Author + information
- Sytse F. Oudkerk, MD,
- Pim A. de Jong, MD, PhD∗ (, )
- Björn A. Blomberg, MD,
- Asbjørn M. Scholtens, MD,
- Willem P.Th.M. Mali, MD, PhD and
- Wilko Spiering, MD, PhD
- ↵∗Department of Radiology and Nuclear Medicine, University Medical Center Utrecht, Room E01.132, Heidelberglaan 100, 3508 GA Utrecht, the Netherlands
Pseudoxanthoma elasticum (PXE), CD73 deficiency, generalized arterial calcification of infancy, and progeria involve accelerated medial arterial calcification (MAC) leading to premature cardiovascular morbidity and mortality. MAC is also observed in diabetes mellitus, chronic kidney disease, and the elderly (1), and insufficient levels of inorganic pyrophosphate are thought to be involved. Finding a therapy for the genetic syndromes may cure these diseases and provide a model for lowering cardiovascular disease burden in the aging population. Drug discovery would be facilitated by a powerful intermediate endpoint. Positron emission tomography/computed tomography (PET/CT) with radioactive sodium fluoride (18NaF) provides quantitative information on arterial calcification formation.

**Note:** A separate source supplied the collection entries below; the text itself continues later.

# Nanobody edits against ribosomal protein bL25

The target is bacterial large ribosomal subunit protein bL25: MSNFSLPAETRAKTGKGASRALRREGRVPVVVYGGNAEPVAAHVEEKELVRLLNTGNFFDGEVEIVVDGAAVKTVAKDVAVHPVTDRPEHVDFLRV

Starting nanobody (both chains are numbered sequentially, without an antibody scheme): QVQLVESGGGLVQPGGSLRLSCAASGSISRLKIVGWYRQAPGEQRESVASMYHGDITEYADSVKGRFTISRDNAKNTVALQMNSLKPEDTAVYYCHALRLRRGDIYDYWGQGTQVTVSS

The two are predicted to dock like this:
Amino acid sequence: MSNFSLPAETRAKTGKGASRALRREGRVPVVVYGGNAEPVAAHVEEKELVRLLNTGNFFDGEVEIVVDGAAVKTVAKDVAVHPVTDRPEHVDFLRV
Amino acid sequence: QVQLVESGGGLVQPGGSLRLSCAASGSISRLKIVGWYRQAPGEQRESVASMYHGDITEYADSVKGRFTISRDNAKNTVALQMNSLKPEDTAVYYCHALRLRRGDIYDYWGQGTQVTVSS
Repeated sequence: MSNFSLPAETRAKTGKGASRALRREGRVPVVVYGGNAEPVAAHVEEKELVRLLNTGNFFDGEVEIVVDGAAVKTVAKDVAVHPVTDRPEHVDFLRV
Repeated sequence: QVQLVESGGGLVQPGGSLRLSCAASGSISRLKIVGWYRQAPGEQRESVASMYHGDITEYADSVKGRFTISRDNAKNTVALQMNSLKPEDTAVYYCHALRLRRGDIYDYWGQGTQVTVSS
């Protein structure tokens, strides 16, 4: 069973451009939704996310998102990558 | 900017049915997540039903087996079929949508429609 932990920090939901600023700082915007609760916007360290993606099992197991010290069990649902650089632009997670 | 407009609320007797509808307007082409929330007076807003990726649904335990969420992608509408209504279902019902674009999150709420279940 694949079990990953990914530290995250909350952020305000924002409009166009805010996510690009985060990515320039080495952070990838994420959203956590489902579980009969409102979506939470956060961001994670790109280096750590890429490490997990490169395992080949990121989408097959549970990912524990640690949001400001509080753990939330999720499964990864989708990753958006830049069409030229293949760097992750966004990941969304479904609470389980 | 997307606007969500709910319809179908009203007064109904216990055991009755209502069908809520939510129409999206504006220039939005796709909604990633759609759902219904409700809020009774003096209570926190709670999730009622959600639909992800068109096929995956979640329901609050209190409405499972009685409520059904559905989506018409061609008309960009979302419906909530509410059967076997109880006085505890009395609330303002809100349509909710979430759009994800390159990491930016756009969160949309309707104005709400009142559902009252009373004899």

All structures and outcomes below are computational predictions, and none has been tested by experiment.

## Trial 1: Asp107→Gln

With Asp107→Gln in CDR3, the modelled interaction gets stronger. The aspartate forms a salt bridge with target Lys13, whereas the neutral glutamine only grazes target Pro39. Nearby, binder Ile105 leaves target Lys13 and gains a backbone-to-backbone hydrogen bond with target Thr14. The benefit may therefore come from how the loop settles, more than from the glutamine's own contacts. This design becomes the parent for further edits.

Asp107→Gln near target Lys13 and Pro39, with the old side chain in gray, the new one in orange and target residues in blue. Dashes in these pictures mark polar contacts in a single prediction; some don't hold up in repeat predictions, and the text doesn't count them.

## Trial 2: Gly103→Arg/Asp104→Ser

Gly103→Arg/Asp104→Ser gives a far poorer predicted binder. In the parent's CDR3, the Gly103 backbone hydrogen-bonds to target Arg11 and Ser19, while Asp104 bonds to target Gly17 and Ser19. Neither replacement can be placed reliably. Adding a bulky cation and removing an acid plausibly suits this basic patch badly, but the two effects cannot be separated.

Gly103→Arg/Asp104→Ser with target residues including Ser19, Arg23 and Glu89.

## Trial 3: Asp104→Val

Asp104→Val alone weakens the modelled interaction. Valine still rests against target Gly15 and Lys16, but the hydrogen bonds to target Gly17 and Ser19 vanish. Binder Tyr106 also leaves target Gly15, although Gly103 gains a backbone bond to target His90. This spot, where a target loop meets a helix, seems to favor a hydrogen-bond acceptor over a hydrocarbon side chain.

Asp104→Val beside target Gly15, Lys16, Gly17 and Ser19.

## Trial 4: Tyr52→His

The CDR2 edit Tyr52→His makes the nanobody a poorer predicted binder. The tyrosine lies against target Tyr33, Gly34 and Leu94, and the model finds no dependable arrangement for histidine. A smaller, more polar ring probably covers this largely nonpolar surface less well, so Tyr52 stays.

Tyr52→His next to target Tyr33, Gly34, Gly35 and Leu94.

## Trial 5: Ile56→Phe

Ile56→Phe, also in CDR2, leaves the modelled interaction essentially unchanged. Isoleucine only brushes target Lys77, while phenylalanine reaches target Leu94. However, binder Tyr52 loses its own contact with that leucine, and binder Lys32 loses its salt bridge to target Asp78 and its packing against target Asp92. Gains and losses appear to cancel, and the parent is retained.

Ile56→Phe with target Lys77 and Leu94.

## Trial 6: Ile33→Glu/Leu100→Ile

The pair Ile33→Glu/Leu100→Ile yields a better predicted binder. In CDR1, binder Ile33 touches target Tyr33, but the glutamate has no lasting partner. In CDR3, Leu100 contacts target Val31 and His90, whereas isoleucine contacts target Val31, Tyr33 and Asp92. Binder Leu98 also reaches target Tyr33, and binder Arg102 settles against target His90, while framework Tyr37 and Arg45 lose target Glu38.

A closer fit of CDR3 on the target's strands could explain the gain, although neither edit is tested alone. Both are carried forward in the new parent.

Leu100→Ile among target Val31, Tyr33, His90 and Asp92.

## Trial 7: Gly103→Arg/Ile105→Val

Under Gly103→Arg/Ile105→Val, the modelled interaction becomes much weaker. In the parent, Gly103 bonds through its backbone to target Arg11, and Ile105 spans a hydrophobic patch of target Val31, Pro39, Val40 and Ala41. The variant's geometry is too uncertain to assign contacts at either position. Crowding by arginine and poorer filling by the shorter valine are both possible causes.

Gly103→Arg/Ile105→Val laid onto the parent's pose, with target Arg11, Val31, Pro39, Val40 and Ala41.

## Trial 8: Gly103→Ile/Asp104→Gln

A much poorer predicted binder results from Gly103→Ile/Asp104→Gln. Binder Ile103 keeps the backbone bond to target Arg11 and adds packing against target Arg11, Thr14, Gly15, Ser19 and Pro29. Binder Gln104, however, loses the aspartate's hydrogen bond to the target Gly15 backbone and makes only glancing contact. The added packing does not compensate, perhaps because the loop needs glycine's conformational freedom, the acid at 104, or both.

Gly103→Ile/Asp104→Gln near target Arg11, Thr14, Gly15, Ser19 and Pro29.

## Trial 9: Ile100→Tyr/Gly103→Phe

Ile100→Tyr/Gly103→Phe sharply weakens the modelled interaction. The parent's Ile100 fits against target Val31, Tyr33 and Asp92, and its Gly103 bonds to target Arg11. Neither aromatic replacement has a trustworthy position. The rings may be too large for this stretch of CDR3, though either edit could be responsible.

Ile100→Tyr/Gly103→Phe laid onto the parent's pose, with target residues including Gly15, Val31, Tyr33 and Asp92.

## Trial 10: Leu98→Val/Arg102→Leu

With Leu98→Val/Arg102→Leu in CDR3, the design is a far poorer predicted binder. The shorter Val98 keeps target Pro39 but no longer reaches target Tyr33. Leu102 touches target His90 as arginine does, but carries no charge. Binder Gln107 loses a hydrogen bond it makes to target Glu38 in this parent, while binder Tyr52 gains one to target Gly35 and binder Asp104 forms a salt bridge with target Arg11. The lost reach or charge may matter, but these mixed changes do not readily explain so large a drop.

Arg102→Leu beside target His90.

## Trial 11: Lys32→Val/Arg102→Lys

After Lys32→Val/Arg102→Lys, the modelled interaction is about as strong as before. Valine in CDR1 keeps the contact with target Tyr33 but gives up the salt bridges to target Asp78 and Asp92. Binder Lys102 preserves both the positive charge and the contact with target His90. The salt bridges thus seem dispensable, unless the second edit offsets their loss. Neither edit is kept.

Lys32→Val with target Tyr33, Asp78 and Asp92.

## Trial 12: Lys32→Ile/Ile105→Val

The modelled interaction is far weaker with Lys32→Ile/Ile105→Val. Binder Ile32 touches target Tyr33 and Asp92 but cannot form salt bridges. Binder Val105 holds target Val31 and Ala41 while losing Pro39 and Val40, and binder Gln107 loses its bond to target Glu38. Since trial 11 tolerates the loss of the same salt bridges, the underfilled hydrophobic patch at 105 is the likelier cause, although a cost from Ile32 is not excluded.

We aimed to provide proof-of-concept that whole-body deregulated calcification metabolism in PXE could be visualized and quantified with 18NaF PET/CT.
In our clinic we investigated 4 female patients with PXE using 18NaF PET/CT. Image acquisition was done on a whole-body LSO PET scanner with a 40-slice CT scanner 90 min after injection of 2.0 MBq/kg 18NaF. Low-dose CT involved 100 to 120 kV, 8 to 155 mA (combined effective dose, 5 mSv). On 18NaF PET/CT, we measured femoral artery and skin findings. Briefly, for arteries, an observer drew regions of interest around the arteries and in the right atrium to derive a corrected maximal standardized uptake value (cSUVmax) and a target-to-blood pool ratio (TBR). On CT, Agatston-like calcium scores of lesions with >130 Hounsfield units (HU) in the arteries and the bone density in the lumbar spine were quantified. Skin abnormalities in the neck, axillar, and inguinal regions were visually scored as absent, mild, moderate, or severe by 1 observer at standard window settings (CT, 1500/450; PET, count per megabecquerel of 459/2,481 [IntelliSpace Portal client version 4.0, Philips Medical Systems, Eindhoven, the Netherlands]). The same regions were evaluated by a physician blinded to the PET/CT images by using the Phenodex classification (2).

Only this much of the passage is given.